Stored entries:
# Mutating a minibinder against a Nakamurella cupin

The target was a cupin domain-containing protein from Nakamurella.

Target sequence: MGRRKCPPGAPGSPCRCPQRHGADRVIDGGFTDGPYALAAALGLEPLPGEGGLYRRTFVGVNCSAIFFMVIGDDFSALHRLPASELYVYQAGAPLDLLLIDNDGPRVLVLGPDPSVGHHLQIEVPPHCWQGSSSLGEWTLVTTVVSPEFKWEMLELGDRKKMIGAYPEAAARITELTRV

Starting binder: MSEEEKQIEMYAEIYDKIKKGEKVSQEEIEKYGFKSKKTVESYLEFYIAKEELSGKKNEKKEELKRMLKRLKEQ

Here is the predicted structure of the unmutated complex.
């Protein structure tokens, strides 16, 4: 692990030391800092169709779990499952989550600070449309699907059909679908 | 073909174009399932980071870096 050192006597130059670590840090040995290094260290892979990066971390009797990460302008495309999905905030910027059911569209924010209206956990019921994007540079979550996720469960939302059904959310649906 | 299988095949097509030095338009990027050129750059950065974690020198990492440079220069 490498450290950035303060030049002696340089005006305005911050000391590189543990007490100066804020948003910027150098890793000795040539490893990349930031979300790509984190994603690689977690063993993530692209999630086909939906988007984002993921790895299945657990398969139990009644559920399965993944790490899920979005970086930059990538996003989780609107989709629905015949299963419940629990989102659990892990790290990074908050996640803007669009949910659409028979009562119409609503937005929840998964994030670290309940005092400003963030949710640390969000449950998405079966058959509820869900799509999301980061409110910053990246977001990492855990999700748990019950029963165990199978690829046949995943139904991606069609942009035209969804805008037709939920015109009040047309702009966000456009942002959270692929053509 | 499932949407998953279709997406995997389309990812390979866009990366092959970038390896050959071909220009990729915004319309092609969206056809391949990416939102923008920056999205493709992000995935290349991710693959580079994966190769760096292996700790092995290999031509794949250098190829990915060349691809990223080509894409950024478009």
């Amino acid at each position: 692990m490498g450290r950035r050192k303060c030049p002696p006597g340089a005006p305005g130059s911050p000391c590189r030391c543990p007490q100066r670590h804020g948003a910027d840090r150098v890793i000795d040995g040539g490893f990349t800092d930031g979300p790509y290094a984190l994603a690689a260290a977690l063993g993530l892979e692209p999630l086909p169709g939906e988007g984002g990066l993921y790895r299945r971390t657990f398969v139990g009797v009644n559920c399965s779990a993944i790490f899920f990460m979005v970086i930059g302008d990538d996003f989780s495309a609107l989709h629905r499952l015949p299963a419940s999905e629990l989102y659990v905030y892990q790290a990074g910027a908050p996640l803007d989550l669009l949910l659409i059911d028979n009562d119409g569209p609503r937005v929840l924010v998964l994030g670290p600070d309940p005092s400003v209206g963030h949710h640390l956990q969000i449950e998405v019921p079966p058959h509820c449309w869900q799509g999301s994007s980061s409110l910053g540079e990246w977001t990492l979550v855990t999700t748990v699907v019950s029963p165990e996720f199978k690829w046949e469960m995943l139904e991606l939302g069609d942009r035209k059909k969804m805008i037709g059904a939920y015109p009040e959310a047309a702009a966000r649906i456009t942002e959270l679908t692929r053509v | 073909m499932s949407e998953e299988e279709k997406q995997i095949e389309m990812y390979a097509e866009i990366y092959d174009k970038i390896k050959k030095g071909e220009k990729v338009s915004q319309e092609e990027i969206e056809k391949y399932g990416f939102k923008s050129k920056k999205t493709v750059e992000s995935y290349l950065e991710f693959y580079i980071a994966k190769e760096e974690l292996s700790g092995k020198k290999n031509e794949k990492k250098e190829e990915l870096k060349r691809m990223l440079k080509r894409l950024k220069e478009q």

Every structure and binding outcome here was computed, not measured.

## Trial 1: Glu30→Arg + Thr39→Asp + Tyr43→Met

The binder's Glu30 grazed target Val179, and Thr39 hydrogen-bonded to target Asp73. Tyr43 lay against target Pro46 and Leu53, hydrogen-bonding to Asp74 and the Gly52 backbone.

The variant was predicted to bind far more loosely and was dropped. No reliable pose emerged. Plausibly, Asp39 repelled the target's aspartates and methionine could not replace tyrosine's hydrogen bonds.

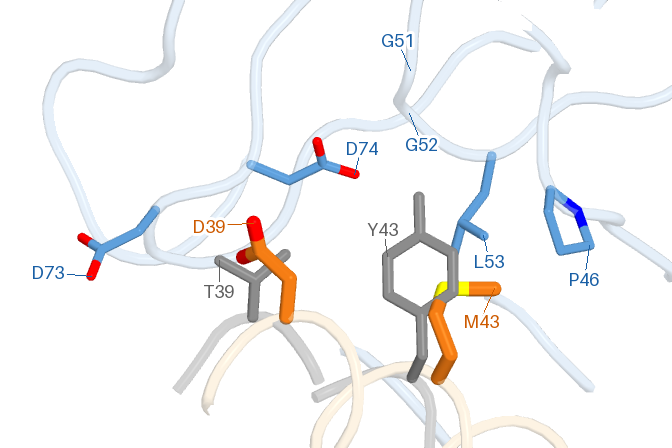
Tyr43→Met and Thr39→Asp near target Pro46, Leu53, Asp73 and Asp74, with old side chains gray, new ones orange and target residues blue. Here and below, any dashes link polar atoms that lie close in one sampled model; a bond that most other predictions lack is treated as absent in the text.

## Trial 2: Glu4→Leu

# PROBLEM DESCRIPTION
Return word for word the lines above from the line with "## Trial 1: Glu30→Arg + Thr39→Asp + Tyr43→Met" to the line with "The binder's Glu30", including both and leaving out all others.

# COMPLETED EXERCISE
## Trial 1: Glu30→Arg + Thr39→Asp + Tyr43→Met

The binder's Glu30 grazed target Val179, and Thr39 hydrogen-bonded to target Asp73. Tyr43 lay against target Pro46 and Leu53, hydrogen-bonding to Asp74 and the Gly52 backbone.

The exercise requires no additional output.